[Opening Exercise material section]

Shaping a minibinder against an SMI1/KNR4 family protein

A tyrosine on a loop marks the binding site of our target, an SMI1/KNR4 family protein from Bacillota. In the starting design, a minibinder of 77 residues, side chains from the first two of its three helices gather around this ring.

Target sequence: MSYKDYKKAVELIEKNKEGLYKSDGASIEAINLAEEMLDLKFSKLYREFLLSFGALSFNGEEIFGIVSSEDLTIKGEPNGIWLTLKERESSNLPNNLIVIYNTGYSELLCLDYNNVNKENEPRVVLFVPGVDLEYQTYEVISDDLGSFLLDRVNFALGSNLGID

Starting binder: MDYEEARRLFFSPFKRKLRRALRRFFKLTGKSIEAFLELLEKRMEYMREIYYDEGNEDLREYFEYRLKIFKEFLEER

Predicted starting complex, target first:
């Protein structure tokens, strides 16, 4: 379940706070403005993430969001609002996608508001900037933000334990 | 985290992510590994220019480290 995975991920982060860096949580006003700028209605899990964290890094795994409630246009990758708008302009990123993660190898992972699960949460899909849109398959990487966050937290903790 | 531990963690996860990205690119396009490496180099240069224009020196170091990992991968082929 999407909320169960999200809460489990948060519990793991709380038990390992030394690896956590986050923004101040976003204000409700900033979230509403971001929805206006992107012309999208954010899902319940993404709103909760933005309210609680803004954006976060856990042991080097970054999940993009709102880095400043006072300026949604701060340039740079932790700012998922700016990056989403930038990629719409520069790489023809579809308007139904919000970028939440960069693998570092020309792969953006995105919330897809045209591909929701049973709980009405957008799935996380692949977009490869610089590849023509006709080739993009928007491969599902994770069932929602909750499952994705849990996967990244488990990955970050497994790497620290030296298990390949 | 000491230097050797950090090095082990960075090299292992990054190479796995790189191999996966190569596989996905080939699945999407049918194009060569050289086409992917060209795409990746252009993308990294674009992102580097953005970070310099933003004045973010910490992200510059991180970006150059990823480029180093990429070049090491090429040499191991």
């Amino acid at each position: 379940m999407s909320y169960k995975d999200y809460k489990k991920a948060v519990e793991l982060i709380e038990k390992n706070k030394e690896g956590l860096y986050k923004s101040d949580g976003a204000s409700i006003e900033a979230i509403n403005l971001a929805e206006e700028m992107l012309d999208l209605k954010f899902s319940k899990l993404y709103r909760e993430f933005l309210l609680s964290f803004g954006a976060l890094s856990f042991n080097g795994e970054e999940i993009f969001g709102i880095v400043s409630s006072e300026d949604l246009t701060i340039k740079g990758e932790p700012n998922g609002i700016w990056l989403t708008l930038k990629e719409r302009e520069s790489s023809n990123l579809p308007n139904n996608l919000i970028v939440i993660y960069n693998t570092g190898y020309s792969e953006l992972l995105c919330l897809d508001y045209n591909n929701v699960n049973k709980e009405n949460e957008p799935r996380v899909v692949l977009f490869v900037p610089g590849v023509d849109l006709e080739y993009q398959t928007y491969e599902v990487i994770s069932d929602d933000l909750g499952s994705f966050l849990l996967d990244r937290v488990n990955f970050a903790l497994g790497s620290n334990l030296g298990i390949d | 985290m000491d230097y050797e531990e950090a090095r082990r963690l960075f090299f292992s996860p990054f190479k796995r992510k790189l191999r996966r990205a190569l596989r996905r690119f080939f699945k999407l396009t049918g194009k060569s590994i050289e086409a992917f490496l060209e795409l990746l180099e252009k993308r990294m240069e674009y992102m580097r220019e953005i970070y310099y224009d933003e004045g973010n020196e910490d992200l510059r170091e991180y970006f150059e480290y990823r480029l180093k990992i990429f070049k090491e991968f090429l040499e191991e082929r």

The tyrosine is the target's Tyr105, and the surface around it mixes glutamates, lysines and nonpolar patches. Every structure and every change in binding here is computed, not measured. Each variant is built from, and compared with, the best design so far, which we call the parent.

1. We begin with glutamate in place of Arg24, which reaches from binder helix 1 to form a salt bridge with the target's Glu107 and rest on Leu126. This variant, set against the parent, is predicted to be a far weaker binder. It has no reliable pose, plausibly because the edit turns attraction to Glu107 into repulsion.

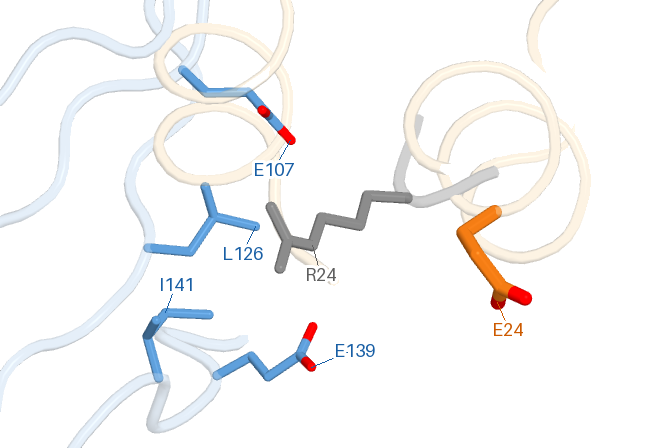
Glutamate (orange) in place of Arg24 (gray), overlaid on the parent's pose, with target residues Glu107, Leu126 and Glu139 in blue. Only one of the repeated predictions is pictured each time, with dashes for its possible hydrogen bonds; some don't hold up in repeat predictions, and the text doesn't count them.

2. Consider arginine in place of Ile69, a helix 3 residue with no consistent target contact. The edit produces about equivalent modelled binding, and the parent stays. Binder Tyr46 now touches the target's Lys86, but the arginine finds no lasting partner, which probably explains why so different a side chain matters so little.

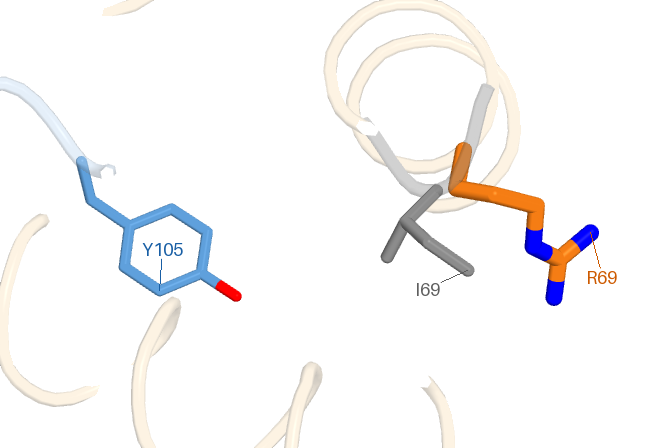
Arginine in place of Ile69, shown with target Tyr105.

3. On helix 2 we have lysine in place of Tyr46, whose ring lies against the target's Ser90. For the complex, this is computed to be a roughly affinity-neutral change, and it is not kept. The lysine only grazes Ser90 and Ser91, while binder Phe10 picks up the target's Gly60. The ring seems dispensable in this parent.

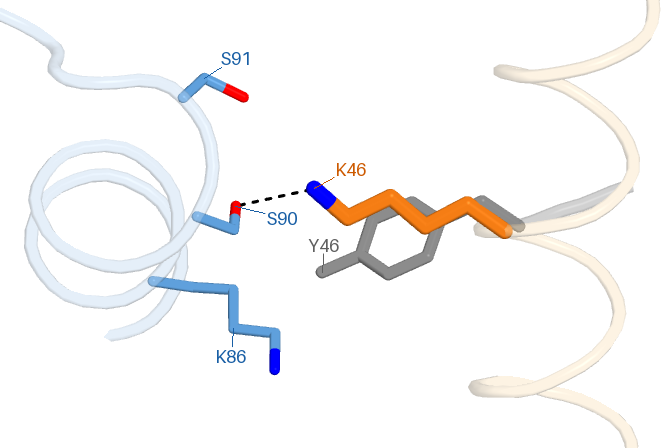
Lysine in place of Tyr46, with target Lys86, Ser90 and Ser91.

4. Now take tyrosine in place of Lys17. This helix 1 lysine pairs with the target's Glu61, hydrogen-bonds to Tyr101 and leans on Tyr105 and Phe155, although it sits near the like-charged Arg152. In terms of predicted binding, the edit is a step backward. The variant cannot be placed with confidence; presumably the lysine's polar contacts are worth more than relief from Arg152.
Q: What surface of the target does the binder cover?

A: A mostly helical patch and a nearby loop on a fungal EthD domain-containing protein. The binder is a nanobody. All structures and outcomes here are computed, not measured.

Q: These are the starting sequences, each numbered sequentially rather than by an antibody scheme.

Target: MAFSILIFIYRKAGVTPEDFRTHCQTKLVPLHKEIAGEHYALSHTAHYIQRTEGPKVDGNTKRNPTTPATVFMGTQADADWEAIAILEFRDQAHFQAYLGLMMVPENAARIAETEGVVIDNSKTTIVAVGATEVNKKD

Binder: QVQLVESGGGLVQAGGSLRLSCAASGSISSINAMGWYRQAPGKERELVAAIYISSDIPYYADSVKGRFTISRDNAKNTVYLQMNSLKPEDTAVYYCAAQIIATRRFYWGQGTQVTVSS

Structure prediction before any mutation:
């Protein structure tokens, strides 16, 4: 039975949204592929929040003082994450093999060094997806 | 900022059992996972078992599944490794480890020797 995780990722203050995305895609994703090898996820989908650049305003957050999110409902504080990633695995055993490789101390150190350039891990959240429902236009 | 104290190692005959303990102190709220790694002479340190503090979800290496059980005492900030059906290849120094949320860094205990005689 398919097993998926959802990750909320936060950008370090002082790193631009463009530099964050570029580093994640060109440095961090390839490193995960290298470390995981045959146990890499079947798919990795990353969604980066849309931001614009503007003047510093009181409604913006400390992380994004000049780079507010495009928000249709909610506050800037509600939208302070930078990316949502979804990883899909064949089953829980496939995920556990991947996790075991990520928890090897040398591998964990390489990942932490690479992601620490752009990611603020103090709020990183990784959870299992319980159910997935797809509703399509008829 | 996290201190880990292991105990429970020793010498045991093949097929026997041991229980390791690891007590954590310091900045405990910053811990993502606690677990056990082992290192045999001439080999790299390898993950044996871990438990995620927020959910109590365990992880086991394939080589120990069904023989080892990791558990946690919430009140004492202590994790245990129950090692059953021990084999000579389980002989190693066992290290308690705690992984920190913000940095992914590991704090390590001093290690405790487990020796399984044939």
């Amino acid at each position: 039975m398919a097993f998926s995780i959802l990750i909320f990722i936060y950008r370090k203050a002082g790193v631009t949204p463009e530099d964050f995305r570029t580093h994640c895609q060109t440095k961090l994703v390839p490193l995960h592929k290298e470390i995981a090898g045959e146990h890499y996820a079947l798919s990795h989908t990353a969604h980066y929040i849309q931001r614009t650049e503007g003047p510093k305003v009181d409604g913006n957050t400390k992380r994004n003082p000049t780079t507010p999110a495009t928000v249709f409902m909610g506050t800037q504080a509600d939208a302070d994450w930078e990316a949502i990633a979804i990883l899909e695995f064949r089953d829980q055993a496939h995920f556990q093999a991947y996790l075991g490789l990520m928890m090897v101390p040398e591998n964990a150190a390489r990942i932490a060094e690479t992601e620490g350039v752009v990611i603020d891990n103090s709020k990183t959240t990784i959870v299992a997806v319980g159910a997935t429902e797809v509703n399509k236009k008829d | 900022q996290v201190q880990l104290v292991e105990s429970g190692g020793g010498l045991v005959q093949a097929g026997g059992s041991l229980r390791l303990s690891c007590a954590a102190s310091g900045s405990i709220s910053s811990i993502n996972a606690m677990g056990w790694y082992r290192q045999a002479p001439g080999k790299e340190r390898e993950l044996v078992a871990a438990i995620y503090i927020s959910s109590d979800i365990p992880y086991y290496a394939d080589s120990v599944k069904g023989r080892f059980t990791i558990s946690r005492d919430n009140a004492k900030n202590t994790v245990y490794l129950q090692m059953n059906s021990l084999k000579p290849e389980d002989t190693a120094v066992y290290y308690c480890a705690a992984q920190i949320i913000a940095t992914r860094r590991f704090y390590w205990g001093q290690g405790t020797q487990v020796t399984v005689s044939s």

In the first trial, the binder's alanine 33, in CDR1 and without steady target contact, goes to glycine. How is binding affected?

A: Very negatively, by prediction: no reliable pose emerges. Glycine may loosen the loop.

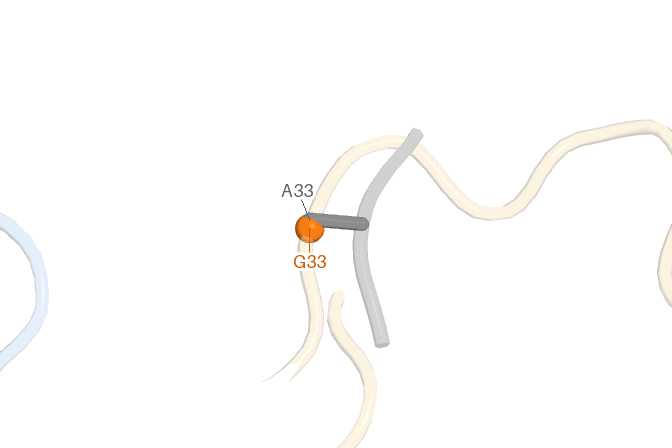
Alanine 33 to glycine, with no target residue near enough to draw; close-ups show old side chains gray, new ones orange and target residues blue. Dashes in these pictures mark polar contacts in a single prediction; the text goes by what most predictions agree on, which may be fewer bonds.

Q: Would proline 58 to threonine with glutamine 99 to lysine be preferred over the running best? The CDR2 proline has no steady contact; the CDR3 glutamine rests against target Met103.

[Closing Exercise material section]

Each line that holds the word "complex" should be extracted from the records.

Predicted starting complex, target first:
3. On helix 2 we have lysine in place of Tyr46, whose ring lies against the target's Ser90. For the complex, this is computed to be a roughly affinity-neutral change, and it is not kept. The lysine only grazes Ser90 and Ser91, while binder Phe10 picks up the target's Gly60. The ring seems dispensable in this parent.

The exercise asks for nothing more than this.